他记得母妃曾说,王府的灵力阵直接连通地下灵脉,是当年几位木尊联手布下的,寻常人根本破不开。“是影昙?”他问,指节在枪柄上扣得发白。

苏蘅收回藤火,掌心还残留着那股腐味。

她摸出腰间的竹笛——这是用后山青竹削的,能引动草木共鸣。“可能是她留的后手。”笛声轻响,园子里的月季突然抖落花瓣,所有叶片都朝东南方倾斜。

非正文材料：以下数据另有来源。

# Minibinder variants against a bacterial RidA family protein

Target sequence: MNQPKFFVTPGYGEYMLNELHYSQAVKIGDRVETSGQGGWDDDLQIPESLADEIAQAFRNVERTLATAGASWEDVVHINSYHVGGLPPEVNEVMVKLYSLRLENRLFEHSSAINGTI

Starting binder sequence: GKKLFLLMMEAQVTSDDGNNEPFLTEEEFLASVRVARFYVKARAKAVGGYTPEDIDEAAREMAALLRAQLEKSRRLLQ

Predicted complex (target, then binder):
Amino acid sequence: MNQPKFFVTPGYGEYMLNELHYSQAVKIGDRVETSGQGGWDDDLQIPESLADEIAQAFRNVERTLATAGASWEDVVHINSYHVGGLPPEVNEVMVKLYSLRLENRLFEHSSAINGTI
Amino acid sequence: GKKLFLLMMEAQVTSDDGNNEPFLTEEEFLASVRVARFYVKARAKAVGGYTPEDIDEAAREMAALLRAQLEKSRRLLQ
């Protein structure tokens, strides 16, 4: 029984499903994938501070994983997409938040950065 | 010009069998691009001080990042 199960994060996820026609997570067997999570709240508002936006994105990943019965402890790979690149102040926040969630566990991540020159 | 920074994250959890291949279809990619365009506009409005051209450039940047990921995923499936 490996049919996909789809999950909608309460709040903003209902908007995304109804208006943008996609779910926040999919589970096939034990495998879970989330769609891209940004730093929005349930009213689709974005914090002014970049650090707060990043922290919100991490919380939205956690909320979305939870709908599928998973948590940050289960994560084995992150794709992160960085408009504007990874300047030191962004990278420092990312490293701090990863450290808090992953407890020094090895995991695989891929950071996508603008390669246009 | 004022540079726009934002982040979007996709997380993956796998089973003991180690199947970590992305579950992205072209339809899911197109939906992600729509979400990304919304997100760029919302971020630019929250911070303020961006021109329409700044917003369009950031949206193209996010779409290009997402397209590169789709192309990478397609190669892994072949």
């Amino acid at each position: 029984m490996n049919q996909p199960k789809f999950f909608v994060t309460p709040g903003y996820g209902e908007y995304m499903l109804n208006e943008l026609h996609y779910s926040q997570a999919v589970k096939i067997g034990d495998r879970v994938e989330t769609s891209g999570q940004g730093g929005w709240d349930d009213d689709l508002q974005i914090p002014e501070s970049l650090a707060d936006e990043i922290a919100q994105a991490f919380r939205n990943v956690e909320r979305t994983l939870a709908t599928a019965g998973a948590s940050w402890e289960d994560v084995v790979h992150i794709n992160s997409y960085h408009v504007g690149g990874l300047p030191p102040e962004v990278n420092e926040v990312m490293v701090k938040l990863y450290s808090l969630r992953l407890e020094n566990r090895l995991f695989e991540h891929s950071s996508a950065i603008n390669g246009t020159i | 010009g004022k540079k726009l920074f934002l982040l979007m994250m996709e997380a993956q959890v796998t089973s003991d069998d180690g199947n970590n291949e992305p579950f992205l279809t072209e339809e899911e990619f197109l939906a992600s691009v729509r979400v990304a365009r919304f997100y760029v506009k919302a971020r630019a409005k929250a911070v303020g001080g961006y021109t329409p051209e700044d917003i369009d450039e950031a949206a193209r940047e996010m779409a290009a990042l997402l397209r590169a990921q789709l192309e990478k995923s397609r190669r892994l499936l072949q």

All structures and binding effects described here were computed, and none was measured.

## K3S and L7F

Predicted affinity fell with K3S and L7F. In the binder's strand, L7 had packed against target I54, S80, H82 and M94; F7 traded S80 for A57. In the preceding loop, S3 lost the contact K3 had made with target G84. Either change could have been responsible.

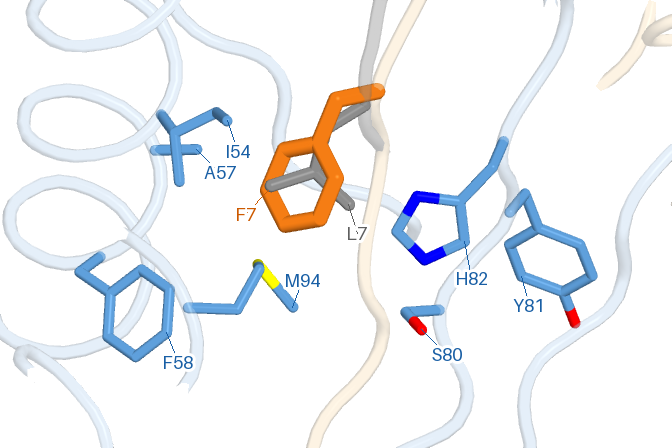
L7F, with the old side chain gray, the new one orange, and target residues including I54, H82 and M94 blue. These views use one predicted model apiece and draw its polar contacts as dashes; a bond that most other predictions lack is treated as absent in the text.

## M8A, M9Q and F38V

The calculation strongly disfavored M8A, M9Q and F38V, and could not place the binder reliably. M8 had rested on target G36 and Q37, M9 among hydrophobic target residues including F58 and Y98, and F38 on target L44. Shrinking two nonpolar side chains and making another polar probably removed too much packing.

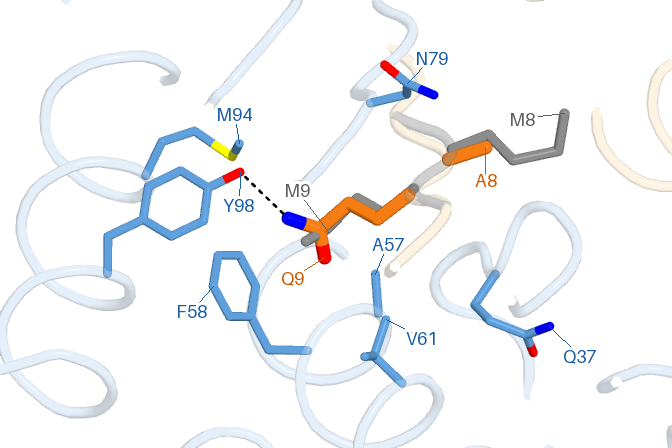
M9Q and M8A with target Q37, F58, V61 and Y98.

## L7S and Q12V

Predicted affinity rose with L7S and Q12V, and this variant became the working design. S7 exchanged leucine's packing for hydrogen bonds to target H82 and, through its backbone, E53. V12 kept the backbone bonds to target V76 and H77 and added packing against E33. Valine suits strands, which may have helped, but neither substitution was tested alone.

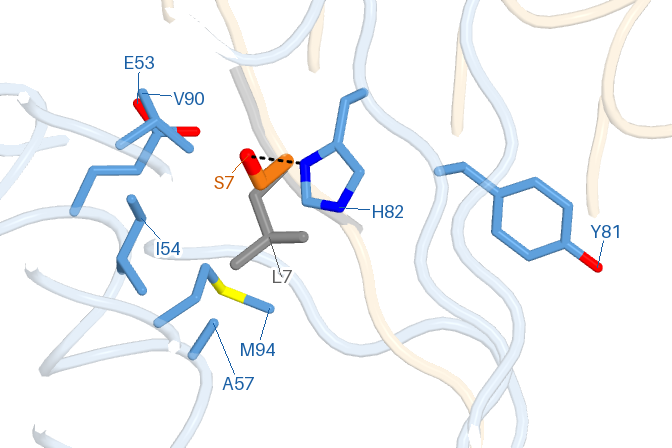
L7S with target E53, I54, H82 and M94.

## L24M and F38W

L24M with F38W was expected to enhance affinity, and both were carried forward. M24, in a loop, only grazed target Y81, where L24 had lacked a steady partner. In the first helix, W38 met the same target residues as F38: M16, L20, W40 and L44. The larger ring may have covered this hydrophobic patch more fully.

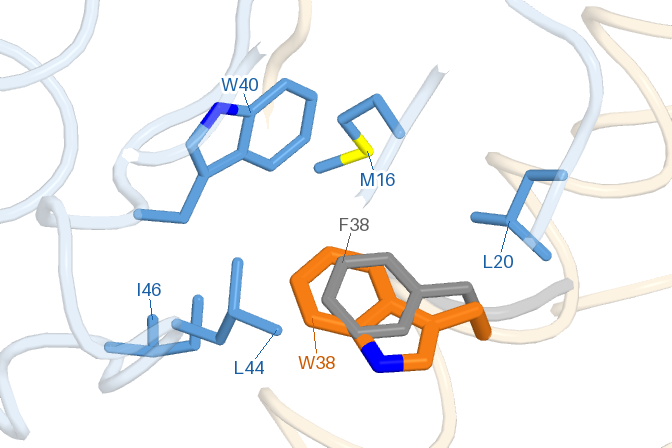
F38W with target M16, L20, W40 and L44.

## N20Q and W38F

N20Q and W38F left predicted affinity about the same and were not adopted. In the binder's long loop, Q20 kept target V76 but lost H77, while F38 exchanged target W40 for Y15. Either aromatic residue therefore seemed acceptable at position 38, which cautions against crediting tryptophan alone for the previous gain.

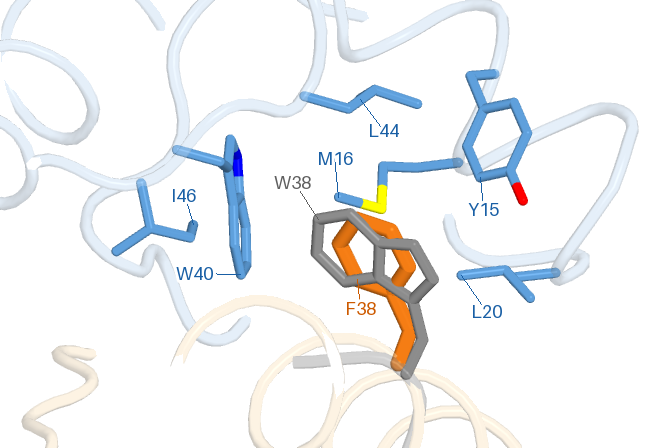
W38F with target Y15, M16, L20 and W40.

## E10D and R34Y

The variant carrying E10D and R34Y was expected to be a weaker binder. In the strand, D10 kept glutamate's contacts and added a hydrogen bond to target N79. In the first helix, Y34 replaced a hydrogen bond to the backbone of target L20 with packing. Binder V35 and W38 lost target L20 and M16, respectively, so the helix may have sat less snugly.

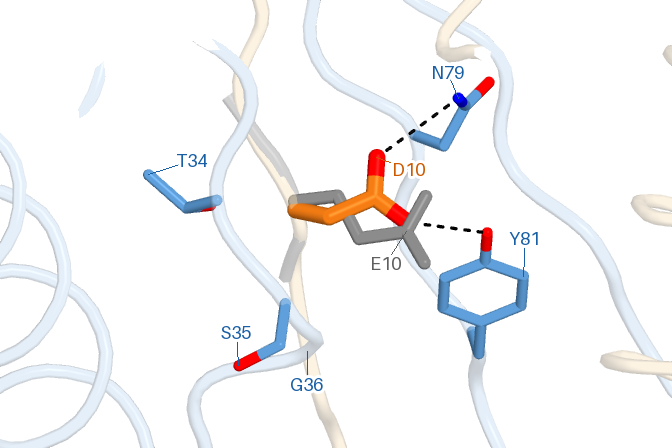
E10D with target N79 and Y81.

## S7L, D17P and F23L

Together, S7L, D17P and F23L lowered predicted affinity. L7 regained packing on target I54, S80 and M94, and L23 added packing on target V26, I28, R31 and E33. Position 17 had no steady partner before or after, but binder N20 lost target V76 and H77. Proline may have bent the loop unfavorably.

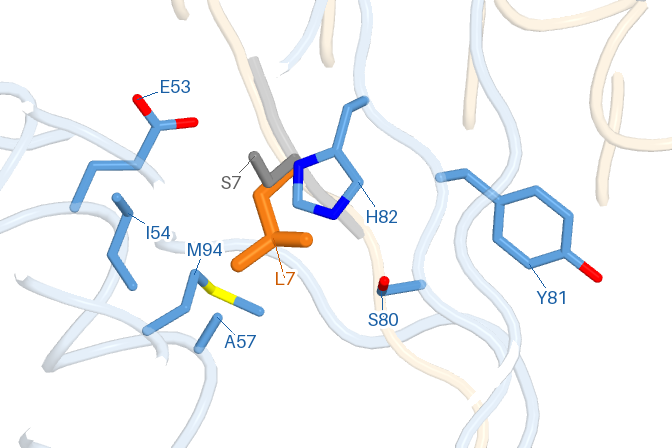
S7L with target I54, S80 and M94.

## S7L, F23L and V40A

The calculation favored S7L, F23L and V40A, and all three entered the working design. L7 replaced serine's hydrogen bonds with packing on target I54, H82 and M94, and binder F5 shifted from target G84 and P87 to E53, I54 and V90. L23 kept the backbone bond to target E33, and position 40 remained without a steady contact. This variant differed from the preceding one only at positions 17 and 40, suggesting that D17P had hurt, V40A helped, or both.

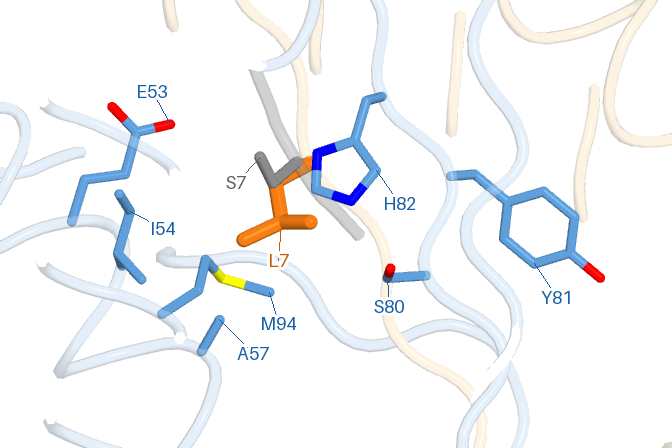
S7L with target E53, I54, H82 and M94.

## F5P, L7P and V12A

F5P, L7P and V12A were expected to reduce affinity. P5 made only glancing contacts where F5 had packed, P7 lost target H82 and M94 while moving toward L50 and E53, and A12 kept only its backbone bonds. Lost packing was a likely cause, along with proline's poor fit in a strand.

她顺着方向望去,后园角落的老槐树下,泥土正泛起细密的裂痕。

地底深处,夜昙的指甲深深掐进岩石。

他裹在黑雾里的脸咧开笑,指尖点过地面,无数影藤触须便从石缝里钻出来,像黑色的蛇群。“苏蘅啊苏蘅,”他的声音像生锈的齿轮,“你当灵脉是路边野花,随便种下去就能活?

真正的灵脉,得用影藤血祭。“

触须越爬越快,在地下织成一张黑网,将原本清澈的灵脉裹成了颗乌青的茧。

夜昙抬起手,黑雾里露出半截苍白手腕,腕间缠着褪色的红绳——那是白芷的残魂,此刻正发出微弱的呜咽。“吵。”他厌恶地扯断红绳,红绳刚落地就被影藤啃得只剩灰烬。

与此同时,地底最深处传来轰鸣。

岩层裂开蛛网状的纹路,一个浑身缠着藤蔓的身影缓缓升起。

他的眼睛是地脉的幽蓝色,发间落着碎岩,每走一步,地面都跟着震颤。“灵脉守卫...”夜昙的笑僵在脸上,“根昙?”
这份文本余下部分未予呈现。